Kami memang tidak kemana-mana, zona bangsal. Tetapi imajinasi kami
berdua melampaui ukuran dunia dan akhirat. Mulia pembicaraan karena
membicarakan Nya, sang maha pemilik dunia-akhirat. Dalam pandangan malaikat
pemanggul arasy (hamalatul arsyi), bangsal tempat pekerja besi sang Zahran
telah bercahaya dengan nurullah SWT dan nurunnabi Muhammad Rasulullah SAW. Sepotong
kisah berdua yang membuat hari ini hati penulis terasa tersayat-sayat rindu
dengan ayahnda dan gurunda barakallah, warhamhu, wa adkhilhul jannah, jannatul
Firdausi nuzula, khalidina fiha, la yabghuna 'anha hiwala (baca: Al-Kahfi:
108).
Memori bangsal tidak berlangsung lama, sebab sejak 1985 ayahnda
sudah berubah profesi menjadi pedagang. Di tahun itu (1985-1987) aku masih
studi Madrasah Tsanawiyah Negeri Pemangkat, good bye bangsal. Majelis taklim
berpindah di pasar tempat ayahnda berjualan, di surau dan di rumah. Tahun 1988 -
1990 aku lanjut studi PGAN Pontianak, bermajelis pun berubah di Jl. M. Yamin
Gang Sinar Usaha Pontianak, gubuk kuliah untuk pejuang ilmu. Bahkan,
bermalam-malam kajian berlangsung dalam kesenyapan alam sekitar.

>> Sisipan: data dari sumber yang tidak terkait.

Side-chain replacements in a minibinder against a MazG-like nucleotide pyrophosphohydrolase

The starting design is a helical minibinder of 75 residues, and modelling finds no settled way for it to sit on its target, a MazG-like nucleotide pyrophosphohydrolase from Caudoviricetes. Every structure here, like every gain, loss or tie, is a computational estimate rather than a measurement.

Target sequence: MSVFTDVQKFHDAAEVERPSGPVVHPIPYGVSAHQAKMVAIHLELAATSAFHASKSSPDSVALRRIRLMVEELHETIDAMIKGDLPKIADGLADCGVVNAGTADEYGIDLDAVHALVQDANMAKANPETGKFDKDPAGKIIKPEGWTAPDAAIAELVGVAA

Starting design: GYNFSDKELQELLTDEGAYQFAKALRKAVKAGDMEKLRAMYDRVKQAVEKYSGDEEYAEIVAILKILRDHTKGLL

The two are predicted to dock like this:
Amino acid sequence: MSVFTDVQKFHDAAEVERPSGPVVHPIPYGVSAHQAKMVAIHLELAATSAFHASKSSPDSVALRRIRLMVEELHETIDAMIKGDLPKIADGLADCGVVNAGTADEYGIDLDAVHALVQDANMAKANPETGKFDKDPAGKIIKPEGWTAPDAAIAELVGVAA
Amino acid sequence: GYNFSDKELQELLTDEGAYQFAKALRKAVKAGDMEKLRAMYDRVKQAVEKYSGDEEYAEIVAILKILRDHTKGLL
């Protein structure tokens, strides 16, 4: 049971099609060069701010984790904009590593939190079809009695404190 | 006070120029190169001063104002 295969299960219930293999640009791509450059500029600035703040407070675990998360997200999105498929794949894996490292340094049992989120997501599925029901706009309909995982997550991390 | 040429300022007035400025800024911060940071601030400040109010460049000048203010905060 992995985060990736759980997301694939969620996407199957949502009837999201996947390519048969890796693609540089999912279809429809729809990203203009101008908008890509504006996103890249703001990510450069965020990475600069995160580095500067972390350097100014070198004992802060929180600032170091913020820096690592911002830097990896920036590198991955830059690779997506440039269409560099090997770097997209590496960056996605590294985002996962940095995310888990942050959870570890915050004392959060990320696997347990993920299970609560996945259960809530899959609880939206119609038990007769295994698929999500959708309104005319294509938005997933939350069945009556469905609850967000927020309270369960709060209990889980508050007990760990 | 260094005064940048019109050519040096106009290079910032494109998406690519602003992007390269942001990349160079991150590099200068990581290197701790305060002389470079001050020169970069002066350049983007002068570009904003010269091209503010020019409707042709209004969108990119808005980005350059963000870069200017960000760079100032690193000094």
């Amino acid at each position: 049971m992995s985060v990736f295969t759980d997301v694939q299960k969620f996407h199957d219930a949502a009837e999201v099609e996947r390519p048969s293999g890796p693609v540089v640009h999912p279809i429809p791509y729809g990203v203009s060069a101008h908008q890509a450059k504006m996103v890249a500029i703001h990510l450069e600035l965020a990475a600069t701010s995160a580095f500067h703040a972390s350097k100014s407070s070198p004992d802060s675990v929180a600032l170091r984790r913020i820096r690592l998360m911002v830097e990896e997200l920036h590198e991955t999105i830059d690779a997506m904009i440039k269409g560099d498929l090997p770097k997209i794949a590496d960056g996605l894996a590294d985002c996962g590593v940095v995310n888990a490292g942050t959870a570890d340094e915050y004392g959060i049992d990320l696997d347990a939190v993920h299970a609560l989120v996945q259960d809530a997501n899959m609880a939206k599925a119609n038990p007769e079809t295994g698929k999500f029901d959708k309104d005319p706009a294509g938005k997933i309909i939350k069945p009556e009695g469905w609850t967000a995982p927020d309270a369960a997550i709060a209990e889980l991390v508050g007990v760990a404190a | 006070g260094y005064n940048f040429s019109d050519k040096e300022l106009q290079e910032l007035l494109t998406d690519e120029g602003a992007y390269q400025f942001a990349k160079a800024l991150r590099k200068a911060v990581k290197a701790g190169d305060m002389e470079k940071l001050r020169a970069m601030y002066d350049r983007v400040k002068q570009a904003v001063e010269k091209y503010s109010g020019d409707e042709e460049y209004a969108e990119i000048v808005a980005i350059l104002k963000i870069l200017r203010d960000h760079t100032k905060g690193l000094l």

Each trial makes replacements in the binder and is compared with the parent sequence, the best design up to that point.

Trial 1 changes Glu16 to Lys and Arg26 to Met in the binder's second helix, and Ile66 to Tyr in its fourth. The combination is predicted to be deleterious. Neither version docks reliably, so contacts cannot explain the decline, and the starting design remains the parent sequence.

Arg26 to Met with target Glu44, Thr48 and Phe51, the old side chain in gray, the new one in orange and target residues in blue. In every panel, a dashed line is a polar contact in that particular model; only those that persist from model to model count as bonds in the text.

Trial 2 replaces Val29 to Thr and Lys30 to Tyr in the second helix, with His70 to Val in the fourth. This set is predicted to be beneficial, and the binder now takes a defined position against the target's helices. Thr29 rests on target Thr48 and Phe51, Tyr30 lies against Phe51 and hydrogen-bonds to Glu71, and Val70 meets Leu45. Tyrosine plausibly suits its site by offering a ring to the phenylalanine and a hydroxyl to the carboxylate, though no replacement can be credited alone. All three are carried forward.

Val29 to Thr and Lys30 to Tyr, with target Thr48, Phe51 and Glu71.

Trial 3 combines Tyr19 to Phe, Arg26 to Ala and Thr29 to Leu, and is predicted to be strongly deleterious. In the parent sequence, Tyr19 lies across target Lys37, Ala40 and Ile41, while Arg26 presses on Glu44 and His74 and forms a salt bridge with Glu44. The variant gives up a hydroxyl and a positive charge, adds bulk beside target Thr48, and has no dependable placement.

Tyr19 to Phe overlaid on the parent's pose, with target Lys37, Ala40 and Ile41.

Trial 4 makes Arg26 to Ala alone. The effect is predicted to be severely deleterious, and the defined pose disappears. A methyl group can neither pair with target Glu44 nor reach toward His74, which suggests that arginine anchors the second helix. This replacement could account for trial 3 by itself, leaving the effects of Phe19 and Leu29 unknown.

Tahun 1988 - 1990 Kota Baru banyak ditumbuhi
pakis.
Tahun 1990 - 1995 aku kuliah di IAIN, ayahnda pun sering
mengunjungi rumah ilmu tersebut, malam-malam yang penuh dengan kaji ilmu dan
kaji hakikat dunia, umur, shalat, puasa, dan topik kajian yang berganti-ganti.

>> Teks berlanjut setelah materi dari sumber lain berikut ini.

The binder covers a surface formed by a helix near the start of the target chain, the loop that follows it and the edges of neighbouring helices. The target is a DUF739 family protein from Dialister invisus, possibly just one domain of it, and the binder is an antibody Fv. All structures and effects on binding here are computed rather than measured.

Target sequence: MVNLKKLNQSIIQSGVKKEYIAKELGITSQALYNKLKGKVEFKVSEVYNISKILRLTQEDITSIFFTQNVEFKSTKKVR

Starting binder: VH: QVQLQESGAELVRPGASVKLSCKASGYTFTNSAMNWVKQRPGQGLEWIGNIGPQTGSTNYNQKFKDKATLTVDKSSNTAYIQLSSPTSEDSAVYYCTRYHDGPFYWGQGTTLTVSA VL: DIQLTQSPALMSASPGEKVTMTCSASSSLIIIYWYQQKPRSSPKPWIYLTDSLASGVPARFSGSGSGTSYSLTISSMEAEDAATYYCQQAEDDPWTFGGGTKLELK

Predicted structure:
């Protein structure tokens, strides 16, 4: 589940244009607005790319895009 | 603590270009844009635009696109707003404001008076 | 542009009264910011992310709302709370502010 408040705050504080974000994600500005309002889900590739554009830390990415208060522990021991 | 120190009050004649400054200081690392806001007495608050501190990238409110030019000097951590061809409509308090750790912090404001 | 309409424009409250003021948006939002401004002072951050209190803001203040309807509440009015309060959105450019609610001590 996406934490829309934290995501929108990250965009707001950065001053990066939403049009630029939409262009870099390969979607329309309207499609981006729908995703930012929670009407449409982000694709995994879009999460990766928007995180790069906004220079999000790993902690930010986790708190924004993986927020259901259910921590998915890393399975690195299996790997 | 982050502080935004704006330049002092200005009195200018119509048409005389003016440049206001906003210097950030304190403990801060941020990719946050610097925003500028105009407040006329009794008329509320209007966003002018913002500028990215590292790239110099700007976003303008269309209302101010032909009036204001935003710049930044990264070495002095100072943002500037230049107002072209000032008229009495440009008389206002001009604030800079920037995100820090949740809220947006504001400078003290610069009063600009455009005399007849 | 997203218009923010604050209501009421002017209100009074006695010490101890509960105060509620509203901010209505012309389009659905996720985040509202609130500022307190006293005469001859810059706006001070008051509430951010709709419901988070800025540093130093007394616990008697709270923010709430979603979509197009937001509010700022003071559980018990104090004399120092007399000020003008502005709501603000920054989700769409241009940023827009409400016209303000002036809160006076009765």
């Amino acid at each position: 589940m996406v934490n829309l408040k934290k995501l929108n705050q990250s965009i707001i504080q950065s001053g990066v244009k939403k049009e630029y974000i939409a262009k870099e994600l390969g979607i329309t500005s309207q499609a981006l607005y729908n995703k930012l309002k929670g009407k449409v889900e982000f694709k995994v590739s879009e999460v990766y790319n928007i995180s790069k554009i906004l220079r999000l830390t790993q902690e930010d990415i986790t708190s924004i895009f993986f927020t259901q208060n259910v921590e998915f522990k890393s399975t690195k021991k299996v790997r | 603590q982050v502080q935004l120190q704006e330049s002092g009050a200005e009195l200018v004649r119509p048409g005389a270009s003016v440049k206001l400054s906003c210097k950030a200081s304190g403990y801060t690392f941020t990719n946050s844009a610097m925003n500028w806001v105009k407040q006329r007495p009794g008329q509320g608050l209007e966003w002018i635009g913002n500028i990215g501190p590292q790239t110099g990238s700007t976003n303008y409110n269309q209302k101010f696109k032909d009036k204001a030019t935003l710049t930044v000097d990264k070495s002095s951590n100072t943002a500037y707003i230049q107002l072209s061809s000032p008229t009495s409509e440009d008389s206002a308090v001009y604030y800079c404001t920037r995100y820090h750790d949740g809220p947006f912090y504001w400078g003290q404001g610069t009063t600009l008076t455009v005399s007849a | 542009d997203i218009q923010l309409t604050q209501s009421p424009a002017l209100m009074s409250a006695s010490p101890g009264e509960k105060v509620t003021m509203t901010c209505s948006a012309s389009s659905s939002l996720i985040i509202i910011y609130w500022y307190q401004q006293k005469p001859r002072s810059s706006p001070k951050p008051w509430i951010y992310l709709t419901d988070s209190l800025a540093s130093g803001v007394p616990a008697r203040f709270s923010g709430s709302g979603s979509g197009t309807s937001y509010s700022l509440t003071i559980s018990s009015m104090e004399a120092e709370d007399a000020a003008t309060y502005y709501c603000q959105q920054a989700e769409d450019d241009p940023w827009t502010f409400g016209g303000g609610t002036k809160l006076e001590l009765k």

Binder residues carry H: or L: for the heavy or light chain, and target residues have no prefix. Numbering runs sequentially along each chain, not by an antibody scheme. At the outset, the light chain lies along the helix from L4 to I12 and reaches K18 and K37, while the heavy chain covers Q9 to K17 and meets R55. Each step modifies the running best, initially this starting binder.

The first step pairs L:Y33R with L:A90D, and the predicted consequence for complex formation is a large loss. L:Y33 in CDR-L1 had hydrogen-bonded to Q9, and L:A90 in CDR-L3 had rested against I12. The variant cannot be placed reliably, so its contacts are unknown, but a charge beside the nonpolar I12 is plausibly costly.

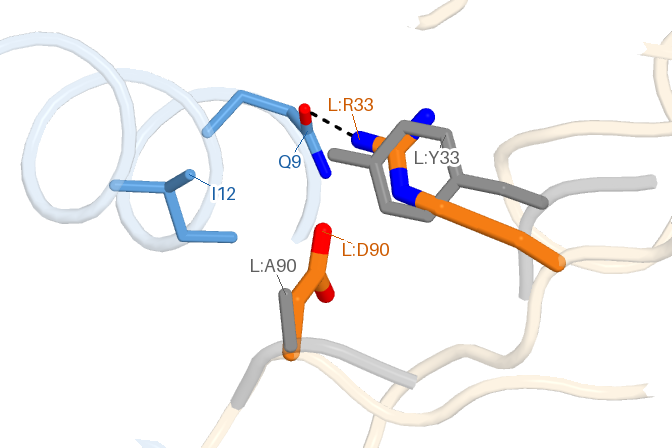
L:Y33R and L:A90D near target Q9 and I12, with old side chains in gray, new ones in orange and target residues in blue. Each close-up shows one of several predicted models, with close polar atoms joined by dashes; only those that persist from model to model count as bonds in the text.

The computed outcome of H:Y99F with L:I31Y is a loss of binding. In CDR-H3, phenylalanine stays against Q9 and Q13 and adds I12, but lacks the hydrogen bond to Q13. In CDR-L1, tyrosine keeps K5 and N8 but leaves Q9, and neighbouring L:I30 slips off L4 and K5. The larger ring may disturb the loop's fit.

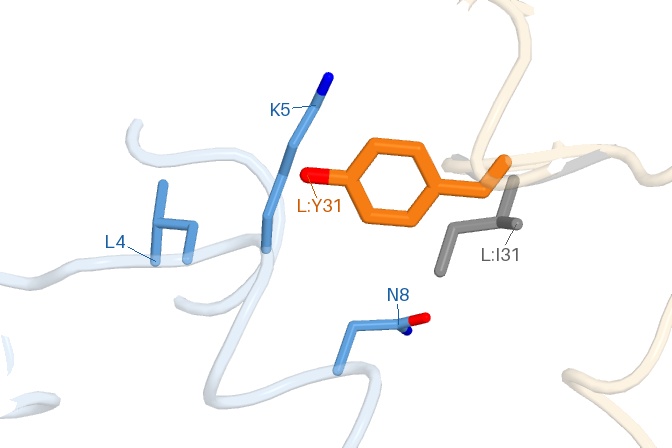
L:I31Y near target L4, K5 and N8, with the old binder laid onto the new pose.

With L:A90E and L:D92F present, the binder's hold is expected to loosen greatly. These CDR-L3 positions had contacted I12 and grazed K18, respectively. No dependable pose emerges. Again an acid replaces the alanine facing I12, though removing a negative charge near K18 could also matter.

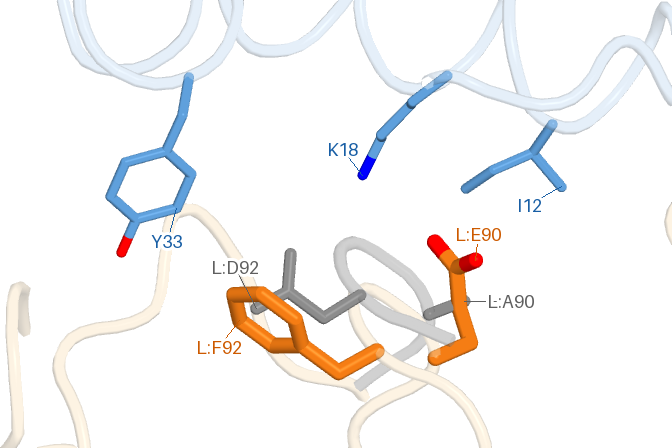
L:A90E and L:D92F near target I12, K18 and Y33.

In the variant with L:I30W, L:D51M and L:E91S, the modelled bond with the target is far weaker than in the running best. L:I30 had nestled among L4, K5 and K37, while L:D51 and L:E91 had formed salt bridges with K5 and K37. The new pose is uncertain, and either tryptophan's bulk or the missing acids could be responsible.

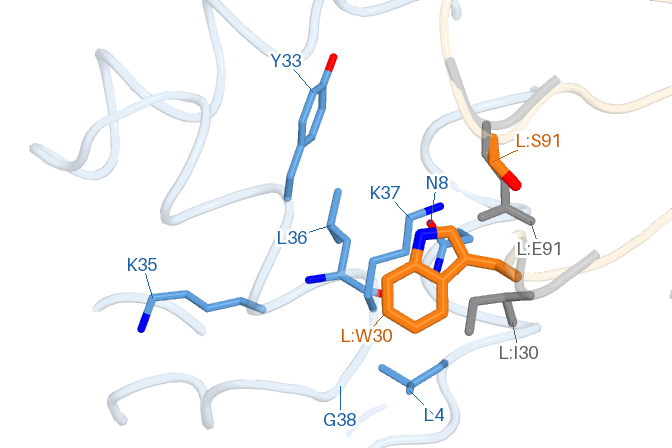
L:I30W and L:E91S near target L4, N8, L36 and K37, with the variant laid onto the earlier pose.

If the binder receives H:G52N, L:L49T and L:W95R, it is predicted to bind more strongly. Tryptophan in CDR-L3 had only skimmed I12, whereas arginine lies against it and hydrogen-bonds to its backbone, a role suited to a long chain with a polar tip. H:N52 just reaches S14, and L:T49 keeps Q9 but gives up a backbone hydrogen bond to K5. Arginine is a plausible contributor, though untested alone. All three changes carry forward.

Momen indah ilmu dengan ayahnda sang tuan guru telah membuat malam-malamku
semakin berarti, dan pagi hari adalah momen kuliah juga berada pada lingkar
ilmu akademik. Memperpadukan malam dan siang telah menjadikan Ma'ruf remaja
yang semakin haus dengan ilmu Nya, Al-'Alim.

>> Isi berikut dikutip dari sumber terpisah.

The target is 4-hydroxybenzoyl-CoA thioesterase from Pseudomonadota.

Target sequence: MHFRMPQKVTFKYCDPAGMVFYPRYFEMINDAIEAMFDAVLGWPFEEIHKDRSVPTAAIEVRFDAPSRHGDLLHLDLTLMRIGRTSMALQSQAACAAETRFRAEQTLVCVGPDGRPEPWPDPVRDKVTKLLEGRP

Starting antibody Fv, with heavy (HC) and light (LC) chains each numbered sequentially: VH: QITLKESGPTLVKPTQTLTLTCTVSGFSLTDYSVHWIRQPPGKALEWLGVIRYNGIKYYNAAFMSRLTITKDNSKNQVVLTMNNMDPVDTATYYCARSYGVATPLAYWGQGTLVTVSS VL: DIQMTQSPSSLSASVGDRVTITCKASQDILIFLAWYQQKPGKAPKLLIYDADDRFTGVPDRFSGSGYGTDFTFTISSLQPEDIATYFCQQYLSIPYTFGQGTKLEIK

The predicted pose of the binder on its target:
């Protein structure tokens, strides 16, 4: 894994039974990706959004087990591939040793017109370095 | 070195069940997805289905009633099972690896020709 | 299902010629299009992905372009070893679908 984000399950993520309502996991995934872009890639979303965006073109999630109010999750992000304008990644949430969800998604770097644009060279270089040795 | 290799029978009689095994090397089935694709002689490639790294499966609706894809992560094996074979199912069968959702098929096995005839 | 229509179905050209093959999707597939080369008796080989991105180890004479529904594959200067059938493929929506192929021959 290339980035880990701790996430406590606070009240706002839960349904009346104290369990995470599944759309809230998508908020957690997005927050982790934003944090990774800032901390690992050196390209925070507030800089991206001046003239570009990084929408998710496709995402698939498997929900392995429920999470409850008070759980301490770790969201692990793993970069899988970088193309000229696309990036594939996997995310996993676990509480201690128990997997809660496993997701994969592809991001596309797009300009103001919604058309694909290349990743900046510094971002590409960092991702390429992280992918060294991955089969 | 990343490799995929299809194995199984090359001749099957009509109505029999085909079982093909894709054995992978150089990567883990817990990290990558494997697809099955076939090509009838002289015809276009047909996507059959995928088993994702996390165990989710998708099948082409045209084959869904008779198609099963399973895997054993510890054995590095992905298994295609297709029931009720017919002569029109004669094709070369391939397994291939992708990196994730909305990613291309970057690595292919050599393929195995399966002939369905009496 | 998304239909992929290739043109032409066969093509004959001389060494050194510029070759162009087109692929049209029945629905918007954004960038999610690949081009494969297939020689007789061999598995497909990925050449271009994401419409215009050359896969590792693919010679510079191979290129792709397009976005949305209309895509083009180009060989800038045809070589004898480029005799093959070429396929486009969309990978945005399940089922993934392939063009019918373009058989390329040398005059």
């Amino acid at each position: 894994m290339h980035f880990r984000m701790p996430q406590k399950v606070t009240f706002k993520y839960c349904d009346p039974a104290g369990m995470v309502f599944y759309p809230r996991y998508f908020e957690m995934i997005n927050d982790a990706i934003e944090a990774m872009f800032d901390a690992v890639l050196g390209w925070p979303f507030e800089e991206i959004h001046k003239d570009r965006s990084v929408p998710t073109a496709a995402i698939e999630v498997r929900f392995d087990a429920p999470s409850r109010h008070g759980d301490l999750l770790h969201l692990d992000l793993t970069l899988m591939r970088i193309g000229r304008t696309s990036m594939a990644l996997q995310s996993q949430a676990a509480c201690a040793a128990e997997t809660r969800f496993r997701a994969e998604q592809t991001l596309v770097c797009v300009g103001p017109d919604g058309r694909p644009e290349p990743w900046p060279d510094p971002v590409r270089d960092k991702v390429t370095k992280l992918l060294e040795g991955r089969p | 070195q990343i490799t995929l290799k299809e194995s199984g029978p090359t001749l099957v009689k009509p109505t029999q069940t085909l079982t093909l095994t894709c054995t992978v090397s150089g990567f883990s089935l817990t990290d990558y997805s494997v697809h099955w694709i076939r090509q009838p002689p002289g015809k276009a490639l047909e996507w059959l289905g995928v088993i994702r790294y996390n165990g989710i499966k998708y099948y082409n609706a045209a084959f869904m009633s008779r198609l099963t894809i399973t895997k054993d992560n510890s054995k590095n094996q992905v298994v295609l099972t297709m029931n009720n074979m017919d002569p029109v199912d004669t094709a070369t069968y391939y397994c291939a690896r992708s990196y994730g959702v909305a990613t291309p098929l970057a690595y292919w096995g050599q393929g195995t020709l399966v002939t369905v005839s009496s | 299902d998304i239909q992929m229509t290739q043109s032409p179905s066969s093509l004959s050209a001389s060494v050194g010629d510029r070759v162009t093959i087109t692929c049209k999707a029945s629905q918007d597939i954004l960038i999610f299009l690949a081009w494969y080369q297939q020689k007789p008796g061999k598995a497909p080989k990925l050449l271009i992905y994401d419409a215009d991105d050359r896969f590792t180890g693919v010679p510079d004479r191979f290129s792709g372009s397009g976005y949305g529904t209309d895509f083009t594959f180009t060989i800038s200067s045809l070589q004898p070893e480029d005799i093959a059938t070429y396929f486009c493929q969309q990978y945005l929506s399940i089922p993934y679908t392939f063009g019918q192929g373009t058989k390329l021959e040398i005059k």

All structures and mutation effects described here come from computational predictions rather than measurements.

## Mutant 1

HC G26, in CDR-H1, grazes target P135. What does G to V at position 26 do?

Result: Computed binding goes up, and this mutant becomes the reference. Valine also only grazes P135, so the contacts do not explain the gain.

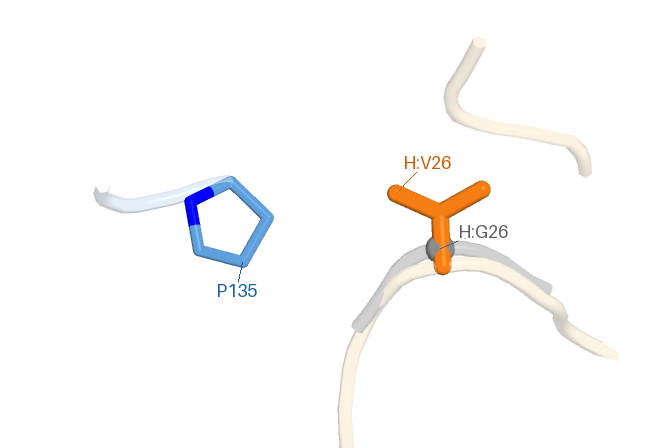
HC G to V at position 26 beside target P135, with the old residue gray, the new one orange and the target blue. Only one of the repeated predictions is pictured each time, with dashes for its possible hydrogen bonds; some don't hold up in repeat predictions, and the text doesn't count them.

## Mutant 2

Zahran tak bisa terpisah dengan penulis, inilah jika kukenang
semakin rindu, tetapi raga telah memisahkan, semoga dipertemukan kembali di
altar ilmu penuh cahaya murni dan di bawah rindang serta cucuran embun mutiara
yang lembut dan basah di taman bunga surga Tuhan SWT. Sama seperti dulu lagi,
tenggelam dalam lautan cinta hikmah yang tinggi di sisi Nya. Zahran sungguh
mulia hidupmu, wafatmu sehingga Zahran bertemu dengan Diri Nya sang Jamil yang
dahulu sering kita bicarakan dalam
kajian Wahdah, terimakasih ayahku.
Kenangan ilmu inilah yang paling dahsyat sampai telah mengaliri air
di bola mataku yang tidak semua anak sekarang bisa merasakan getaran ilmu
seperti medan-medan magnetik yang saling tarik-menarik yang tersalurkan pada
hati ayahnda dan ananda. Inilah kenangan bangsal, pasar, rumah, surau sebagai
ruang-ruang pembelajaran generasi. Adalah Zahran telah tunai tugas sebagai
penyampai dan tugas-tugas kewalian di masyarakat. Surga menantimu ayahnda ku,
H. Zahran yang sangat 'alim. (Wallahu a'lam).